Takashi Murakami







































About The Artist
Japanese artist Takashi Murakami is one of the leading figures working in contemporary art today. As much an entrepreneur as an artist, Murakami’s diverse practice ranges across traditional fine arts media, such as painting and sculpture, as well as more commercial forms including fashion and merchandising. Born in Tokyo in 1962, he studied at Tokyo University of the Arts where he gained a PhD in Nihonga, a traditional style of Japanese painting. Growing disillusioned with the insular nature of this practice, he began to explore more contemporary modes of expression. His cartoon-style work first came to attention in 1994 during a fellowship at MoMA PS1 in New York. There he came into contact with the work of Jeff Koons, a formative influence for the artist.

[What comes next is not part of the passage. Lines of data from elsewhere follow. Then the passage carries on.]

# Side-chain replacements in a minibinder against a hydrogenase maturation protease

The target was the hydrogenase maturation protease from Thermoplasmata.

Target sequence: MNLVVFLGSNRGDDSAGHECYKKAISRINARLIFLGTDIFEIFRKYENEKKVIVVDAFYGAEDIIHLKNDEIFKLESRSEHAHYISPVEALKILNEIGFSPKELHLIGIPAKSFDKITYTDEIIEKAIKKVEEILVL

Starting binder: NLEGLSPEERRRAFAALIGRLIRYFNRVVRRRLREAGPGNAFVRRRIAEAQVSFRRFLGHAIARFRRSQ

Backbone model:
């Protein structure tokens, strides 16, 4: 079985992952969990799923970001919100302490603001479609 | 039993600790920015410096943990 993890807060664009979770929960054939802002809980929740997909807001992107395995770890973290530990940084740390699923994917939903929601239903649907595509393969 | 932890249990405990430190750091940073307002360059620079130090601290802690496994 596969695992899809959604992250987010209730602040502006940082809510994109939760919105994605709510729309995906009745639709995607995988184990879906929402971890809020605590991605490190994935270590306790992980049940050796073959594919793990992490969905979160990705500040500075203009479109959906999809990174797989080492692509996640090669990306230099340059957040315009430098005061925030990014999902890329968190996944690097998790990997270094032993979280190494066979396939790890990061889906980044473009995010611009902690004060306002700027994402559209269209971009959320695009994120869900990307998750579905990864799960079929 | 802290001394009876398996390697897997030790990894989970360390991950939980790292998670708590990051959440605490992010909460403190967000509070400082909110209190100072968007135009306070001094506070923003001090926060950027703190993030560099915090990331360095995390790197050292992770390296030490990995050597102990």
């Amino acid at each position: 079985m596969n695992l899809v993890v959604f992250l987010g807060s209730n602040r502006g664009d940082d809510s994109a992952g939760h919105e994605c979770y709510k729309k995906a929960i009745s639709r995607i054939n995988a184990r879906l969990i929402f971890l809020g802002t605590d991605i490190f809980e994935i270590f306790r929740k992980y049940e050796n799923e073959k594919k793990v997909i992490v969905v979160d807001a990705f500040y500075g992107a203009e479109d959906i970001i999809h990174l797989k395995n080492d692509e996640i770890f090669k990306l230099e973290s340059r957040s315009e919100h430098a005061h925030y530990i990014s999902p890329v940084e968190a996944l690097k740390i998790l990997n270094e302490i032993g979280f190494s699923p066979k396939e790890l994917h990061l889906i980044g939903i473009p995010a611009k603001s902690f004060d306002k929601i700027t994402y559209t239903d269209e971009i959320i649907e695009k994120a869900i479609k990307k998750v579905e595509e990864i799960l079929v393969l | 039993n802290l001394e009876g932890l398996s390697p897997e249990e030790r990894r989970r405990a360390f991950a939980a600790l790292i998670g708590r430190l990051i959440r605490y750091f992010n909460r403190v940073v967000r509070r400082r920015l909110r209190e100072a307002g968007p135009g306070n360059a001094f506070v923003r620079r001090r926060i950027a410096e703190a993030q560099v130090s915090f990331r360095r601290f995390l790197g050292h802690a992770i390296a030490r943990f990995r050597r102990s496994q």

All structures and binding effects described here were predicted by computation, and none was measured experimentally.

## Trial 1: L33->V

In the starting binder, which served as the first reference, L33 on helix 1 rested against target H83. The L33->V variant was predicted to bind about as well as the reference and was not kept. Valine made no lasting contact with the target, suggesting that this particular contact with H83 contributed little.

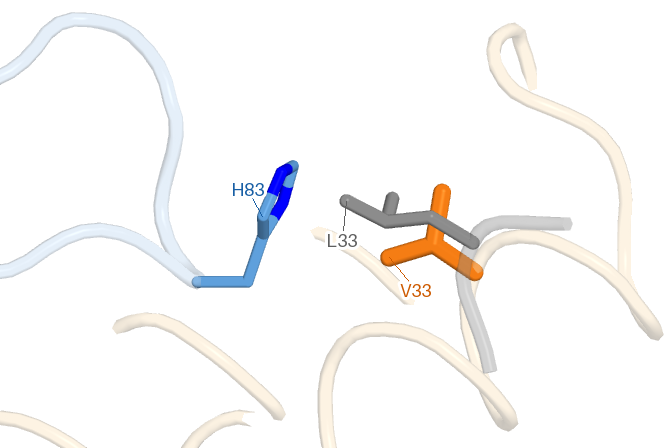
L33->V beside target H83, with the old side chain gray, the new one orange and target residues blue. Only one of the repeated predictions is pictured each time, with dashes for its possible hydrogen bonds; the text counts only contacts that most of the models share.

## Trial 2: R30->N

On his return to Japan, Murakami sought to develop a distinctively Japanese aesthetic and his work began to co-opt the iconography of popular culture forms such as anime and manga. The resulting works are effervescent, vibrantly-colored explosions of comic characters, flowers and cartoon figures. In 2001, he founded the company Kaikai Kiki Co., which employs over a hundred workers at locations in Tokyo and New York, producing factory line renditions of the artist’s brand. Murakami’s work became celebrated for its polished execution and ambitious scale of production.
The artist often incorporates retail style displays in his exhibitions, most notoriously at his retrospective at the Museum of Contemporary Art in Los Angeles, at the heart of which lay a full-size Louis Vuitton store selling designer handbags and other branded material. For this exhibition, Murakami coined the term ‘Superflat’, which characterises the flat color and two-dimensional imagery of much Japanese art and culture. This flatness also refers to Murakami’s deliberate elision of high and low culture, which parallels Western pop art’s elevation of commercial imagery and advertising to the level of fine art. Murakami subverts our expectations by repackaging and reproducing the content of his high value paintings and sculptures as readily available merchandise, such as t-shirts and toys. Murakami has also worked across disciplines in his collaborations with numerous fashion designers and pop stars to create clothing, music videos and cover artwork.
Murakami regularly fetches six and seven figure sums at auction. His work is held in major collections worldwide including MOCA, L.A., Museum für Moderne Kunst (MMK), Museum of Fine Arts, Boston, Frankfurt/Main, Foundation Cartier our l’art contemporaine, Paris and Astrup Fearnley Museet for Moderne Kunst, Oslo.